If you’ve ever ventured to Northern Europe and indulged in salt licorice, you’ve experienced this unique flavor firsthand. This unique salt has a sharp, tangy taste that’s a far cry from the sugary sweetness we typically associate with candies.
The story of how such an unconventional ingredient became a cornerstone of confectionery in this region began centuries ago. Originally, salmiak salt was used primarily for medicinal purposes. People consumed it in small amounts as a remedy for coughs and digestive issues.
But over time, Northern European countries, particularly Finland, Sweden, Denmark, and the Netherlands, began to experiment with salmiak salt in their confectionery. The result is “Salmiakki” or salty licorice, a candy that’s a blend of sweet licorice and the potent kick of salmiak salt.
For the uninitiated, the taste might be an acquired one. At least that was my impression after first trying salty licorice candy during my trip to Copenhagen. To each their own.
For years, scientists acknowledged the tongue’s pronounced reaction to ammonium chloride. Could this be a new distinct taste, on par with sweet or salty? Some thought so, yet the exact receptors responsible remained shrouded in mystery — that’s until Liman and her team entered the picture.
The team’s eureka moment came when they identified the protein OTOP1, responsible for detecting sour tastes. This protein acts as a gateway for hydrogen ions, the primary component of acids, to enter cells. When you savor the tartness of lemonade or vinegar, it’s these ions passing through the OTOP1 channel that you’re tasting.
Ammonium chloride is known to affect the concentration of acid in food. Given the connection between ammonium chloride and hydrogen ions, the researchers postulated that the former might trigger OTOP1. Their subsequent experiments corroborated this theory, revealing that ammonium chloride indeed activates the OTOP1 channel, sometimes even more effectively than acids.
A taste of necessity
The researchers didn’t stop at lab tests. They took their investigations to living organisms, specifically mice. Their experiments demonstrated that mice genetically engineered with a functional OTOP1 protein actively avoided water infused with ammonium chloride, while those without the protein remained indifferent. This behavioral distinction underscored the OTOP1 channel’s crucial role in detecting ammonium.
“This was really the clincher,” Liman said in a press release. “It shows that the OTOP1 channel is essential for the behavioral response to ammonium.”

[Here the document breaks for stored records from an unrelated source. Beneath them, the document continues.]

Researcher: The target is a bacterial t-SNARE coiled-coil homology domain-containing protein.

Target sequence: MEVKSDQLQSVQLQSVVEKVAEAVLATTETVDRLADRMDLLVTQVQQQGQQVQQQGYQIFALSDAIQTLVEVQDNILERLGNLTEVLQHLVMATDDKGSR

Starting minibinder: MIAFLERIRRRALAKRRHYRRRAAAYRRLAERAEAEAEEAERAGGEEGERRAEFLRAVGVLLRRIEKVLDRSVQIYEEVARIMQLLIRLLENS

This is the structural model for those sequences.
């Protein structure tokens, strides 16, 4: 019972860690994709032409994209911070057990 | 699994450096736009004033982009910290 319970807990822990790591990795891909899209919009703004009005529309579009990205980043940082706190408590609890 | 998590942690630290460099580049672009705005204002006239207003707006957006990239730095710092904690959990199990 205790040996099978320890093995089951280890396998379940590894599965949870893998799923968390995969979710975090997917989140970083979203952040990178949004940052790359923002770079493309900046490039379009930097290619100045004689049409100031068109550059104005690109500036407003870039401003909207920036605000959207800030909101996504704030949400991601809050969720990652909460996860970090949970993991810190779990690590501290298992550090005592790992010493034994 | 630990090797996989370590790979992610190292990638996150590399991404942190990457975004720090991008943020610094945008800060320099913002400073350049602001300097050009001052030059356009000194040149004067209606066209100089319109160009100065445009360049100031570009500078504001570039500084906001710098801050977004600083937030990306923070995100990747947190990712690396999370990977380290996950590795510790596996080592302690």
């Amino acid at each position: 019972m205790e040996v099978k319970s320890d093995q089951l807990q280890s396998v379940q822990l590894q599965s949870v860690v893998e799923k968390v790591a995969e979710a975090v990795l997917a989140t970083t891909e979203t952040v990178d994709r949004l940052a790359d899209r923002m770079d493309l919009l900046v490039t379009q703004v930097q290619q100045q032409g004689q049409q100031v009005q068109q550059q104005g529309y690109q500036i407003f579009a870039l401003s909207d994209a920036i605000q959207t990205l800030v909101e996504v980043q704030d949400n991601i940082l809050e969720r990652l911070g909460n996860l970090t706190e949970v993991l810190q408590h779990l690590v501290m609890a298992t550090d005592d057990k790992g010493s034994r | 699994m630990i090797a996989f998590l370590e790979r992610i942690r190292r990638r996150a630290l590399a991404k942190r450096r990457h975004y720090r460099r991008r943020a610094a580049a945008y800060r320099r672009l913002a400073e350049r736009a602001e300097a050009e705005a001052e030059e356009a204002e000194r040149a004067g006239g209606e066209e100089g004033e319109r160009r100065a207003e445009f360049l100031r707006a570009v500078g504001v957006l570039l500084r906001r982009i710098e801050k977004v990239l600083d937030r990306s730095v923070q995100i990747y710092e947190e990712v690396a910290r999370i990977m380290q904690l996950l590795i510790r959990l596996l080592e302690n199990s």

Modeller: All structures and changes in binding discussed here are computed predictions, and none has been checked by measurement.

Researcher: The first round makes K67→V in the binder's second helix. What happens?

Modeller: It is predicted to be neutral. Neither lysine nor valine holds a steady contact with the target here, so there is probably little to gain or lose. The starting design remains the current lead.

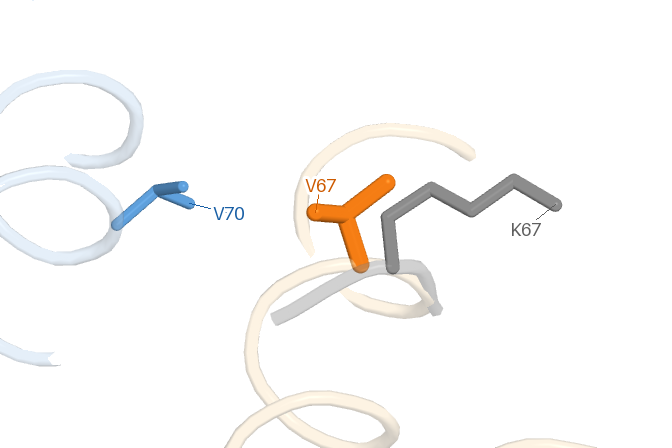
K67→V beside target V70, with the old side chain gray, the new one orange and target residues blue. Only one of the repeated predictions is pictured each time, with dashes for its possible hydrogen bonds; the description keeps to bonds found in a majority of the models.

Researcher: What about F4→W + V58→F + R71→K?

The team’s curiosity didn’t end with mice. They explored how different species responded to ammonium chloride and found varying levels of sensitivity across the animal kingdom. Humans, too, displayed a noticeable reaction, raising the tantalizing question: Why?
Liman posits that this ability to detect ammonium chloride evolved as a protective mechanism against consuming harmful substances rich in ammonium. As she elucidates, “Ammonium is prevalent in waste products and can be toxic.” Thus, the evolutionary drive to taste and avoid it seems logical. This theory is further bolstered by the observation that the OTOP1 channel’s ability to detect ammonium appears crucial for survival, given its conservation across various species.
But whether these findings will be enough to classify the salmiak salt as a distinct sixth taste is another thing. It might take time for this flavor to gain worldwide acceptance, similar to umami’s journey.
Previously, researchers at Purdue University identified another potential sixth primary taste called “oleogustus,” which is Latin for “a taste for fat.” It describes the taste sensation one might experience from consuming oxidized oil. In high concentrations, oleogustus acts as a warning sign, similar to bitterness, indicating the presence of rancid foods. Although the taste of fatty acids isn’t generally pleasant, the food industry actively minimizes their concentrations to ensure palatability.
Whether or not salmiak salt and oleogustus achieve formal recognition, their unique profiles have certainly left an indelible mark on the culinary and scientific worlds.
The new findings appeared in Nature Communications.